(Items from a data source)
---+---

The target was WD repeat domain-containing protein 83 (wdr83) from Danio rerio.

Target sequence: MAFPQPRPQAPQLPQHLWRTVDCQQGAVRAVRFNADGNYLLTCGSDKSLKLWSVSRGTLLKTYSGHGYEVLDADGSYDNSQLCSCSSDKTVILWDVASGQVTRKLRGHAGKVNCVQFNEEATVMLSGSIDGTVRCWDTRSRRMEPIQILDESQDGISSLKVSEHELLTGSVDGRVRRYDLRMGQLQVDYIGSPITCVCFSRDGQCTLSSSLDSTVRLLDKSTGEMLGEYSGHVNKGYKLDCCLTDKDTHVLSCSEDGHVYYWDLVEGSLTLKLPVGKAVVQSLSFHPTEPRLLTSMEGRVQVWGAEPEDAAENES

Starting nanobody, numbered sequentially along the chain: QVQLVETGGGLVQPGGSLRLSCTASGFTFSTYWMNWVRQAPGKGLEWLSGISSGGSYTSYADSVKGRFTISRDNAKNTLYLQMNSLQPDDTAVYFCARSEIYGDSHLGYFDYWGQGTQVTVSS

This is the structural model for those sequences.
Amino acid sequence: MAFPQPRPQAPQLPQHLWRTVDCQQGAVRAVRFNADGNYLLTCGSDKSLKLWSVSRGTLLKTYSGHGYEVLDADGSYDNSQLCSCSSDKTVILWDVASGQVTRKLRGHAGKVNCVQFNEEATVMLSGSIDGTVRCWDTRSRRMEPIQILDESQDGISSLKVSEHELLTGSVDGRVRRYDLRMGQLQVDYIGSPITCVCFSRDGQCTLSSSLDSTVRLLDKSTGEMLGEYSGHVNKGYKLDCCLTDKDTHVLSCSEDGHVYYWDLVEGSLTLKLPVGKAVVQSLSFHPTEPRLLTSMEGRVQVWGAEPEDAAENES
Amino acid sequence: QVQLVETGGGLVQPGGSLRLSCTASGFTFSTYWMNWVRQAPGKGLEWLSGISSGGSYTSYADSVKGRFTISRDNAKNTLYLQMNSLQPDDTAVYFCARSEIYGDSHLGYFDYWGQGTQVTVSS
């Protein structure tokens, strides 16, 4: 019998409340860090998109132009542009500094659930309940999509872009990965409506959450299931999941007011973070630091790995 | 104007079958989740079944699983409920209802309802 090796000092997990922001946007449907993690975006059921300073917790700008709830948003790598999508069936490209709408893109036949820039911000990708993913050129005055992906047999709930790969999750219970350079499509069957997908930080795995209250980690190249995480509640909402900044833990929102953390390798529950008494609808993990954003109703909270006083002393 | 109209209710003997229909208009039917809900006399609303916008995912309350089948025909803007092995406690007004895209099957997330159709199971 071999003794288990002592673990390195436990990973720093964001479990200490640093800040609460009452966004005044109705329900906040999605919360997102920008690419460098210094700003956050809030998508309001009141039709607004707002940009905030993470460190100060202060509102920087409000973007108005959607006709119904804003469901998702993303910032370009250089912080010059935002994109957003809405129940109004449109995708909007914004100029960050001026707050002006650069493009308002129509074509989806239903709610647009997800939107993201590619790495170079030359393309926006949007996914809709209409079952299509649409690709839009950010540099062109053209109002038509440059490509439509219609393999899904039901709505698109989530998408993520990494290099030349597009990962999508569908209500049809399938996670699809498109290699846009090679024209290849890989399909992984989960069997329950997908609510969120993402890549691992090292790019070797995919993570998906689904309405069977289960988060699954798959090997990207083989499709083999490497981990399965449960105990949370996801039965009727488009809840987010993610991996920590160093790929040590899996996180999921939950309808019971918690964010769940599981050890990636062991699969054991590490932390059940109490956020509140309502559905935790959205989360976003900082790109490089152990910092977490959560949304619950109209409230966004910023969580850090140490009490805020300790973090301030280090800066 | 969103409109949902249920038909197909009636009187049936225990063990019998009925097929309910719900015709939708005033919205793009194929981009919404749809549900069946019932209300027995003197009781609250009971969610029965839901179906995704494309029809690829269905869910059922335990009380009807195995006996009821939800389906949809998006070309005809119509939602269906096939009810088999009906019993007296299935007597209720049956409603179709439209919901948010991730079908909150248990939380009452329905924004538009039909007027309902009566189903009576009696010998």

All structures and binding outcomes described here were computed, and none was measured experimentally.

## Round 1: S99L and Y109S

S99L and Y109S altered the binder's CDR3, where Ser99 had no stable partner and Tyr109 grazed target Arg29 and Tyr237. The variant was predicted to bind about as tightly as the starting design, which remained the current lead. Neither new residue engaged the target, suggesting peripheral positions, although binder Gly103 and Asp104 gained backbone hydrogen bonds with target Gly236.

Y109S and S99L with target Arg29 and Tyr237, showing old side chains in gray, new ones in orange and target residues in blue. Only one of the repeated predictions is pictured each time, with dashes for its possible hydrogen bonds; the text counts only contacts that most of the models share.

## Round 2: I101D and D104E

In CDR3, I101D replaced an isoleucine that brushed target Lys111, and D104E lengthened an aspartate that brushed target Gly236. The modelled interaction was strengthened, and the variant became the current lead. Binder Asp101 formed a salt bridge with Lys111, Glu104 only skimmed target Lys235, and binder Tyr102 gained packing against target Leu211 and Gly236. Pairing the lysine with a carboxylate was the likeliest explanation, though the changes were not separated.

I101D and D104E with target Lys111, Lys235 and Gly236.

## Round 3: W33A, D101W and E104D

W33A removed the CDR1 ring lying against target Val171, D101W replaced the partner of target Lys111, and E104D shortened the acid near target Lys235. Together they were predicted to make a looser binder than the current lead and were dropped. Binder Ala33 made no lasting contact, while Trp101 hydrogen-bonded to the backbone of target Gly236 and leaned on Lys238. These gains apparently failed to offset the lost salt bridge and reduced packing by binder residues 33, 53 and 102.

---+---

• Exercise description: Look through the entries and return every line where "gained" appears.

• Response:
S99L and Y109S altered the binder's CDR3, where Ser99 had no stable partner and Tyr109 grazed target Arg29 and Tyr237. The variant was predicted to bind about as tightly as the starting design, which remained the current lead. Neither new residue engaged the target, suggesting peripheral positions, although binder Gly103 and Asp104 gained backbone hydrogen bonds with target Gly236.
In CDR3, I101D replaced an isoleucine that brushed target Lys111, and D104E lengthened an aspartate that brushed target Gly236. The modelled interaction was strengthened, and the variant became the current lead. Binder Asp101 formed a salt bridge with Lys111, Glu104 only skimmed target Lys235, and binder Tyr102 gained packing against target Leu211 and Gly236. Pairing the lysine with a carboxylate was the likeliest explanation, though the changes were not separated.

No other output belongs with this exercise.